Oxholms Put Presidential Seal on New Arcadia Connection with Florida High School

February 14, 2012 Purnell Cropper

Three months ago, Arcadia announced a new scholarship program to support students of excellence at the Immokalee High School in Florida.  Named in honor of Walter Blankley, husband of Rosemary Deniken Blankley ’57, who has been instrumental in creating the program, the scholarships are awarded to students who participate in the Tutor Corps at the Guadalupe Center.

Earlier this month, President Carl (Tobey) Oxholm III and his wife, Kim, visited Immokalee as part of their first swing through Florida attending the annual alumni reunions. They toured the Guadalupe Center and learned about its academic and leadership development programs, especially the Tutor Corps.

The Tutor Corps has become a national model because of the way that it engages the students, their families and the school, and use the high school students to teach grade school students, serving as role models as they do so. As the Guadalupe Center website notes, “[f]or the past six years, 100% of Tutor Corps students have graduated from high school and were accepted to college. 93% of Corps members have gone on to college and 94% have successfully graduated.”

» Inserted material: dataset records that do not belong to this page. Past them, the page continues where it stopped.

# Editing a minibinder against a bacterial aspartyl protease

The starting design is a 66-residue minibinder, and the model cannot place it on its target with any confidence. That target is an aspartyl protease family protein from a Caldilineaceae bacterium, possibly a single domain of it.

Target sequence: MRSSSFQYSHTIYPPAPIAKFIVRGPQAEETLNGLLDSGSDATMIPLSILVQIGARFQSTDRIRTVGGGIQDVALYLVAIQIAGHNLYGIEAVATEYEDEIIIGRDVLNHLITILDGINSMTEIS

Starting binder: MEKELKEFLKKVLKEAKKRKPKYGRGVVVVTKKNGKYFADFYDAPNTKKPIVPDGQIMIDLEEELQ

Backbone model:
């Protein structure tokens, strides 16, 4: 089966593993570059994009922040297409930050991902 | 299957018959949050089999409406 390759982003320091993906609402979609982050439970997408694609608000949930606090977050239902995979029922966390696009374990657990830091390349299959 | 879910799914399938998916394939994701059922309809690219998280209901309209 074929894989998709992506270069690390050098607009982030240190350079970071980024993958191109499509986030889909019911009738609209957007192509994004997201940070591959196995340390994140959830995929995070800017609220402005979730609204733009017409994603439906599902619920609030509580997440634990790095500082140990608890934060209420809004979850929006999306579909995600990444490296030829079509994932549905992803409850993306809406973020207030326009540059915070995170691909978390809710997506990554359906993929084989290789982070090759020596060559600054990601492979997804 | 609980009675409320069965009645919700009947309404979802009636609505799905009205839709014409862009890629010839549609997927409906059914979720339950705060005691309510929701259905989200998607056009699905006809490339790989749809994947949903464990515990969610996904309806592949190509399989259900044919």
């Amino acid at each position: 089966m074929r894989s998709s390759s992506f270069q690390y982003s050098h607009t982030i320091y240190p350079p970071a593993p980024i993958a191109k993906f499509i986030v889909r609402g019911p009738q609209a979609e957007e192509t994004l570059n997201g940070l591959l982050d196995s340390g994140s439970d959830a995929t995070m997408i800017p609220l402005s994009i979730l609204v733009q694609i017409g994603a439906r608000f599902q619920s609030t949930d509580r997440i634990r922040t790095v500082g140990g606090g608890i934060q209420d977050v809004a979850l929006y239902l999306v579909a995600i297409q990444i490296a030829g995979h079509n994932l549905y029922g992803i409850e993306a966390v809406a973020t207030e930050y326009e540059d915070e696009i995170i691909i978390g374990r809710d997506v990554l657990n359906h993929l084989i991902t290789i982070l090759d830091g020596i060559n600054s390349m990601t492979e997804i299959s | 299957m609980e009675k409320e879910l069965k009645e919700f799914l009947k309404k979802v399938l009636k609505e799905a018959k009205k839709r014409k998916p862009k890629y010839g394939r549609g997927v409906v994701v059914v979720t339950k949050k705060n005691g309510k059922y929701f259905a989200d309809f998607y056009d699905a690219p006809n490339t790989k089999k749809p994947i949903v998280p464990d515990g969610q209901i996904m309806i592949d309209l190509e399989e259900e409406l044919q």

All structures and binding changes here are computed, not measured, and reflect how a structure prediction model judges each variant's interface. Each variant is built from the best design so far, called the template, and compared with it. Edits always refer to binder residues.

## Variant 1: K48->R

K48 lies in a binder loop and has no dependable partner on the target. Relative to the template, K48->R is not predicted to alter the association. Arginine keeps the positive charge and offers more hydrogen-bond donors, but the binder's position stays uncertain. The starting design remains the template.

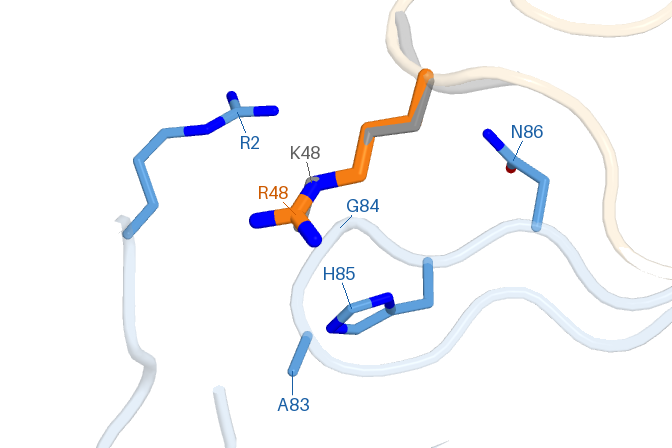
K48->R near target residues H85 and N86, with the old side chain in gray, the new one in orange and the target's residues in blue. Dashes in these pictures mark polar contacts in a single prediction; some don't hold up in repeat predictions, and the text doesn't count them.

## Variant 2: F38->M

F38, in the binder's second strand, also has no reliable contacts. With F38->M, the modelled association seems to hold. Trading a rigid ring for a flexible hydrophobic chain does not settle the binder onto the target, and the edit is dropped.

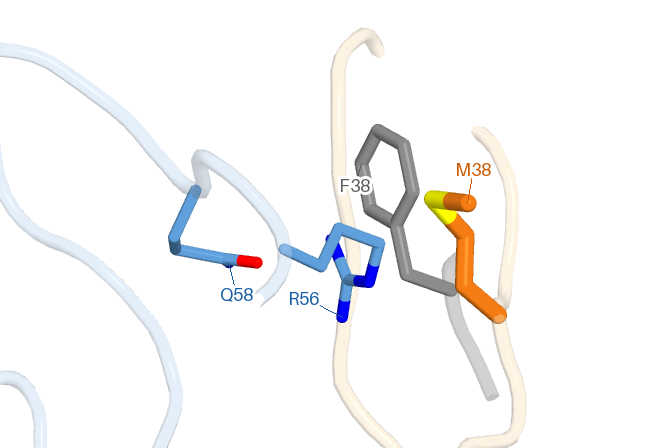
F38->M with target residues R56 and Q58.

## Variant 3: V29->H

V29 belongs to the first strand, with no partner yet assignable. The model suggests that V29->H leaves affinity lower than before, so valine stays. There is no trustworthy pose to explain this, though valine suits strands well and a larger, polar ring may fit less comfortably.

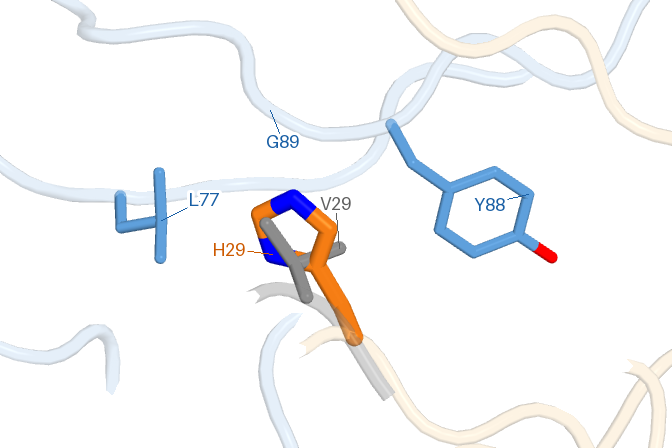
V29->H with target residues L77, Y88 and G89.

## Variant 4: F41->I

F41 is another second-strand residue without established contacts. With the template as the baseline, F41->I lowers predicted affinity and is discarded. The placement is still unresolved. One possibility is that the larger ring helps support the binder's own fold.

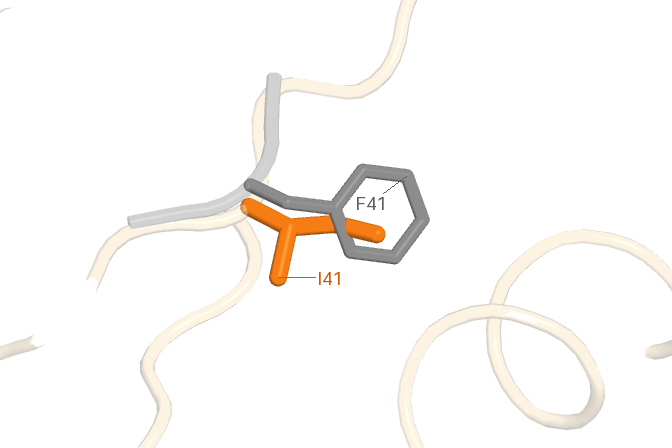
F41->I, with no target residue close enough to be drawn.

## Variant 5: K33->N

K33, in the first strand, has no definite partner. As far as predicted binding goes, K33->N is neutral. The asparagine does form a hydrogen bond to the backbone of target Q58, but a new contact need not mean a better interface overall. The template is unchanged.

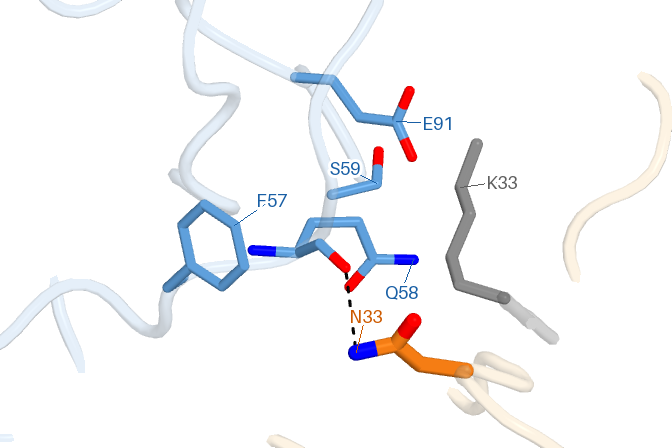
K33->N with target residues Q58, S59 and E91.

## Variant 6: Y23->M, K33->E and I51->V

The Oxholms met the school’s leaders, three of the program’s board members and several Immokalee High School students who are part of the Center’s Tutor Corps, including two who had not only applied to Arcadia but been admitted. A total of seven students have applied—the first ever from this high school—and as of the time of this article, four had been admitted and three were under review.

The Blankley Scholarships will be awarded once all applications have been acted upon. This scholarship includes tuition, fees, room, board and airfare for two round trips between Florida and Philadelphia. It will be awarded to three students in the Tutor Corps program at the Guadalupe Center.

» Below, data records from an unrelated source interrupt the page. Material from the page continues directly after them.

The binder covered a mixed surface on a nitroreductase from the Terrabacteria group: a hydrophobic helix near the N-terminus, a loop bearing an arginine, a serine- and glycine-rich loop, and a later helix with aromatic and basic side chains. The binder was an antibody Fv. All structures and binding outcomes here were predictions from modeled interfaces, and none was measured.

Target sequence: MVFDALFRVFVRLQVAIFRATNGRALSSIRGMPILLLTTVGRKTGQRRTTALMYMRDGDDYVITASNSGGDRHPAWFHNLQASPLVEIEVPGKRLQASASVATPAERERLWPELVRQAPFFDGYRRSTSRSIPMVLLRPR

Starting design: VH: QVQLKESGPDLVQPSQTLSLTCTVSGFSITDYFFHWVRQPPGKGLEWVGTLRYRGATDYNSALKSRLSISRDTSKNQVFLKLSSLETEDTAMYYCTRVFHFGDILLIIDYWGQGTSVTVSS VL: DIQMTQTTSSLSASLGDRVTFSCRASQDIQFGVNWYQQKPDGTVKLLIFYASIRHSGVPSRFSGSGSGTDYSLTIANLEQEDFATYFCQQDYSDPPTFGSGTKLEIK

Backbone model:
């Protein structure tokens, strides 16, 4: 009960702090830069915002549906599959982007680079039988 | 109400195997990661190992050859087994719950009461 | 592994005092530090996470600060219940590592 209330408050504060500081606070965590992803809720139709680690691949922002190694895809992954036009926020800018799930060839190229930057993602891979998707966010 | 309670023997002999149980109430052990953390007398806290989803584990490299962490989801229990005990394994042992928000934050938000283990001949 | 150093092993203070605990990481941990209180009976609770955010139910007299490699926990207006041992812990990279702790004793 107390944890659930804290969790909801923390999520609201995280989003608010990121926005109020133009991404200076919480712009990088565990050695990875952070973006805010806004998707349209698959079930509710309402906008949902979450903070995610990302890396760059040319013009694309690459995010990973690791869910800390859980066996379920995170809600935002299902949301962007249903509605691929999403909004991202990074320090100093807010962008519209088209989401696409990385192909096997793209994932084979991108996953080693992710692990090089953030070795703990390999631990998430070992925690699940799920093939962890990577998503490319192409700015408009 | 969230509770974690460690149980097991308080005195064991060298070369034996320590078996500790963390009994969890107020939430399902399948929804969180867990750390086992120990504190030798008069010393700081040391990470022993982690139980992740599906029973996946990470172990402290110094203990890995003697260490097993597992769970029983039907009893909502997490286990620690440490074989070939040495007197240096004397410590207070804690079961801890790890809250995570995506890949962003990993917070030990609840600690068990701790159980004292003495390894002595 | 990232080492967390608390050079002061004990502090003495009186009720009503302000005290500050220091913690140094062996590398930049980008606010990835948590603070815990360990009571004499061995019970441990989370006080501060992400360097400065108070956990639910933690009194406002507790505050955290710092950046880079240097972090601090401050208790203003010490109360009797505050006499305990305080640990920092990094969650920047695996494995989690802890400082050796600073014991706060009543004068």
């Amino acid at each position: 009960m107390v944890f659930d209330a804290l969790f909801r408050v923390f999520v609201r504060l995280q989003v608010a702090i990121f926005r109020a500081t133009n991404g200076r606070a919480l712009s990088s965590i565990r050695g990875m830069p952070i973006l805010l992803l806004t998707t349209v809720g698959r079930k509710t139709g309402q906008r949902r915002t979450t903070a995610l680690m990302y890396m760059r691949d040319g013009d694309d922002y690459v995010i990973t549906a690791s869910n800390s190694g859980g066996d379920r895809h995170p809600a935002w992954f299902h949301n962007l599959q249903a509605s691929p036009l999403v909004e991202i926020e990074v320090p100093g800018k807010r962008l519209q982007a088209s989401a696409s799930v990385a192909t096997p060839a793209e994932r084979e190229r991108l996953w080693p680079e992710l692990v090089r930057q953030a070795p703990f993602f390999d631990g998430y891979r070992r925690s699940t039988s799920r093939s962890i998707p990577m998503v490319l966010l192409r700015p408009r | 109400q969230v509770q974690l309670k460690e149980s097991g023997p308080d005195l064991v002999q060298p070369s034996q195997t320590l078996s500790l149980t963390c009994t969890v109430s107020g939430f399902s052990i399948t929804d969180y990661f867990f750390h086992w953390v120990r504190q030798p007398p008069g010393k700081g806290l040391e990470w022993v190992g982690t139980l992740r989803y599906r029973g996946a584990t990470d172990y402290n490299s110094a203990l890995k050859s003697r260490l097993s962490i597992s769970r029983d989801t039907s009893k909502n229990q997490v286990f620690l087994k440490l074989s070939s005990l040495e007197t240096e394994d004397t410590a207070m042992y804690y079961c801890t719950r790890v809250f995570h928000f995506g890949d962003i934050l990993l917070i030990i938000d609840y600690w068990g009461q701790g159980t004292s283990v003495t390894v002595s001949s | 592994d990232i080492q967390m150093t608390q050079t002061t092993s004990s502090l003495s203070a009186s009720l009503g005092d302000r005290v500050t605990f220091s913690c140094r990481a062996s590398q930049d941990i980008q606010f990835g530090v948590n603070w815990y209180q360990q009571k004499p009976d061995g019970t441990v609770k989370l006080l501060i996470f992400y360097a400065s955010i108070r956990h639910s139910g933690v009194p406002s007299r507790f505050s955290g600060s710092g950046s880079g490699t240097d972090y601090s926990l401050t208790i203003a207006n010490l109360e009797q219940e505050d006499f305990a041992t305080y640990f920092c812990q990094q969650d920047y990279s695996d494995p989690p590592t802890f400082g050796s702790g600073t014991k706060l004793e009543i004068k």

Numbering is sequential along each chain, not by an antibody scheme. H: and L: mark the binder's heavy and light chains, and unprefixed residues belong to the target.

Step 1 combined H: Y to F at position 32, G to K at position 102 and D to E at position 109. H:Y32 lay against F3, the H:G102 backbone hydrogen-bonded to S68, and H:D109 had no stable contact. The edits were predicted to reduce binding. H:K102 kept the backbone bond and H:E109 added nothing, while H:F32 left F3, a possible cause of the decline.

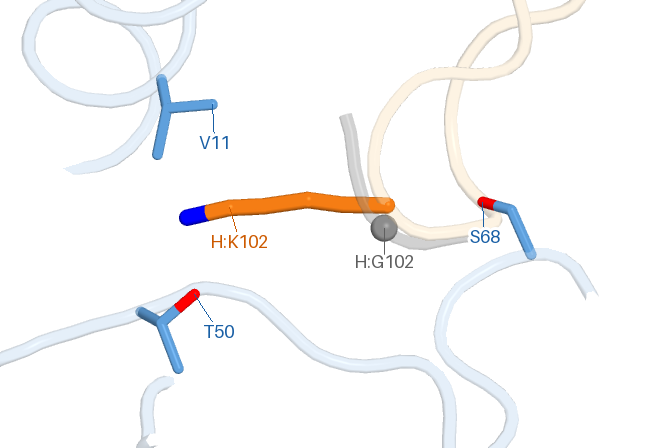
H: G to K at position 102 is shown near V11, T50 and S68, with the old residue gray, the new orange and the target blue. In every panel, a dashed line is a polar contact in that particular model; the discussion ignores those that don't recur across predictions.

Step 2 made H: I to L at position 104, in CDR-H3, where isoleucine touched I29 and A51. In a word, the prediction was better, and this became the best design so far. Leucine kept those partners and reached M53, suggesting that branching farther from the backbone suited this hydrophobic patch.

Home to an agricultural market where only “32.8% of residents 25 years and older hold a high school diploma or higher,” Immokalee has historically stunted academic growth for its now college-bound Tutor Corps students, according to the Guadalupe Center’s website. The mission of the Center is to break the cycle of poverty that perpetuates throughout Immokalee by providing educational, social and other support programs and resources to impoverished children and families.

In addition to tutoring elementary school students as part of members of the Tutor Corps, these students have actively participated in student government and community service and many have participated in summer pre-college programs across the United States. One admitted student had just received a statewide award for excellence in service to community from the Miami Dolphins’ charitable foundation, earning herself what President Oxholm called a “huge statewide recognition for herself, her school and the Tutor Corps.”

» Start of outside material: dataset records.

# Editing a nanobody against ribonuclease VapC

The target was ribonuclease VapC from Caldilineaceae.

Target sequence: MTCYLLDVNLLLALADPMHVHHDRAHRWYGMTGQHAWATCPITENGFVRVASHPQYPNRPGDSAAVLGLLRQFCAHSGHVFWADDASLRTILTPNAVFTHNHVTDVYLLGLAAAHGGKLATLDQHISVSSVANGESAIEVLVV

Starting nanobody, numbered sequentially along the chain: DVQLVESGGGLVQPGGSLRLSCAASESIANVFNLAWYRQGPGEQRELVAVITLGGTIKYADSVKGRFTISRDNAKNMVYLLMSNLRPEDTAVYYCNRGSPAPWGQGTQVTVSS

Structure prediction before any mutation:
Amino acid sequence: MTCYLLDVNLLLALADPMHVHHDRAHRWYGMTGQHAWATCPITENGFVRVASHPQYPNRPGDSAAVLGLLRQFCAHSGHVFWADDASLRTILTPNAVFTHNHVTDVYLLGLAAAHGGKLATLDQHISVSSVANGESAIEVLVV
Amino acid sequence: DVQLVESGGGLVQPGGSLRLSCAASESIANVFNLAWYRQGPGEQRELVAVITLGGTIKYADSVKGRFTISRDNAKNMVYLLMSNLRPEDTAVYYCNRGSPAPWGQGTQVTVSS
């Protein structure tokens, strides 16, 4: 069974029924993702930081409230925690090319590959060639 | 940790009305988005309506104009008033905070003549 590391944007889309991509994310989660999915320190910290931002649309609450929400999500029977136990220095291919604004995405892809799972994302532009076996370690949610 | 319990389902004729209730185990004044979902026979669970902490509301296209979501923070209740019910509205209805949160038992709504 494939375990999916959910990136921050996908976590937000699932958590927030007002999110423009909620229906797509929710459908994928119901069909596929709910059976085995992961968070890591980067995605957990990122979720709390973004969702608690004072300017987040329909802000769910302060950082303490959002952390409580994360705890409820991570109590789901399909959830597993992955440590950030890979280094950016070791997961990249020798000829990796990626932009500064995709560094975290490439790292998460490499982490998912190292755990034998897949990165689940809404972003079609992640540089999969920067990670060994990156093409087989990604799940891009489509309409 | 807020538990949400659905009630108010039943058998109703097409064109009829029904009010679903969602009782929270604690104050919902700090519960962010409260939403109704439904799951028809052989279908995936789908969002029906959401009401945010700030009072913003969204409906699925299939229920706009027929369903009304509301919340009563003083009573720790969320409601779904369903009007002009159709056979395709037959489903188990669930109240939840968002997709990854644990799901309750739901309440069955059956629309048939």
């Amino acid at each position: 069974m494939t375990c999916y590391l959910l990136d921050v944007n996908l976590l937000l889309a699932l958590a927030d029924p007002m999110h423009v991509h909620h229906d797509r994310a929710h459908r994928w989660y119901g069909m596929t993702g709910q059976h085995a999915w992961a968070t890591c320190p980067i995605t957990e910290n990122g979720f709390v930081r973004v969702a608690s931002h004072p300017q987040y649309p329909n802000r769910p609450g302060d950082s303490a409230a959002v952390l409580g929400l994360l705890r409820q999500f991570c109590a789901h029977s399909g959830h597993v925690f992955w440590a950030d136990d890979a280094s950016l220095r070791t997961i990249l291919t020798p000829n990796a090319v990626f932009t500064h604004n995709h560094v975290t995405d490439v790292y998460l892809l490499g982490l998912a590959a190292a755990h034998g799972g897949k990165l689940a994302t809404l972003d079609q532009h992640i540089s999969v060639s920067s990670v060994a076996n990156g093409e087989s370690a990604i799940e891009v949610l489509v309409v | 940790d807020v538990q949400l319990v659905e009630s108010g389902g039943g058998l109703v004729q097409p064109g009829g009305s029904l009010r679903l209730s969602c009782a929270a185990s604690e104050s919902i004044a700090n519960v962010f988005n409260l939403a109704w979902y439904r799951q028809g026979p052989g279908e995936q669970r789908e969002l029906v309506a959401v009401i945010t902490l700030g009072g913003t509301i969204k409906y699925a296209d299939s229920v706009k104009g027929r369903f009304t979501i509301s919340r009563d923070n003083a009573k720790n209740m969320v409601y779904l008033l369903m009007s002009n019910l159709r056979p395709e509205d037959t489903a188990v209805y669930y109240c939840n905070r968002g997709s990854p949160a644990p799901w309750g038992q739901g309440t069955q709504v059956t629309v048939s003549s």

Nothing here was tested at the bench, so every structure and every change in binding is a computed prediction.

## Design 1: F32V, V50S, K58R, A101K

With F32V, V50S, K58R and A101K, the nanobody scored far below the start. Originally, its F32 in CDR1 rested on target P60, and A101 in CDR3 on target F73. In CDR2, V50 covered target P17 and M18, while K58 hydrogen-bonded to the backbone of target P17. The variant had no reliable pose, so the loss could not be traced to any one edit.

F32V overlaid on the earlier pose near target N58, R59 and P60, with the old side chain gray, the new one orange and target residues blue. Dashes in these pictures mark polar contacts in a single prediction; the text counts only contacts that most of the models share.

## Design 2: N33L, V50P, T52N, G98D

After school, she tutored five-year-old students, which ignited her passion for education and her excitement for Arcadia University.

According to the Tutor Corps Program website, “for over seven years, the Guadalupe Center’s Tutor Corps Program has been helping Immokalee high school students prepare for and enter colleges and universities all over the country. Tutor Corps is successful because of countless volunteers who, like the Blankleys, invest time, energy, and resources in the belief that education is the great equalizer that opens the doors of opportunity for all.”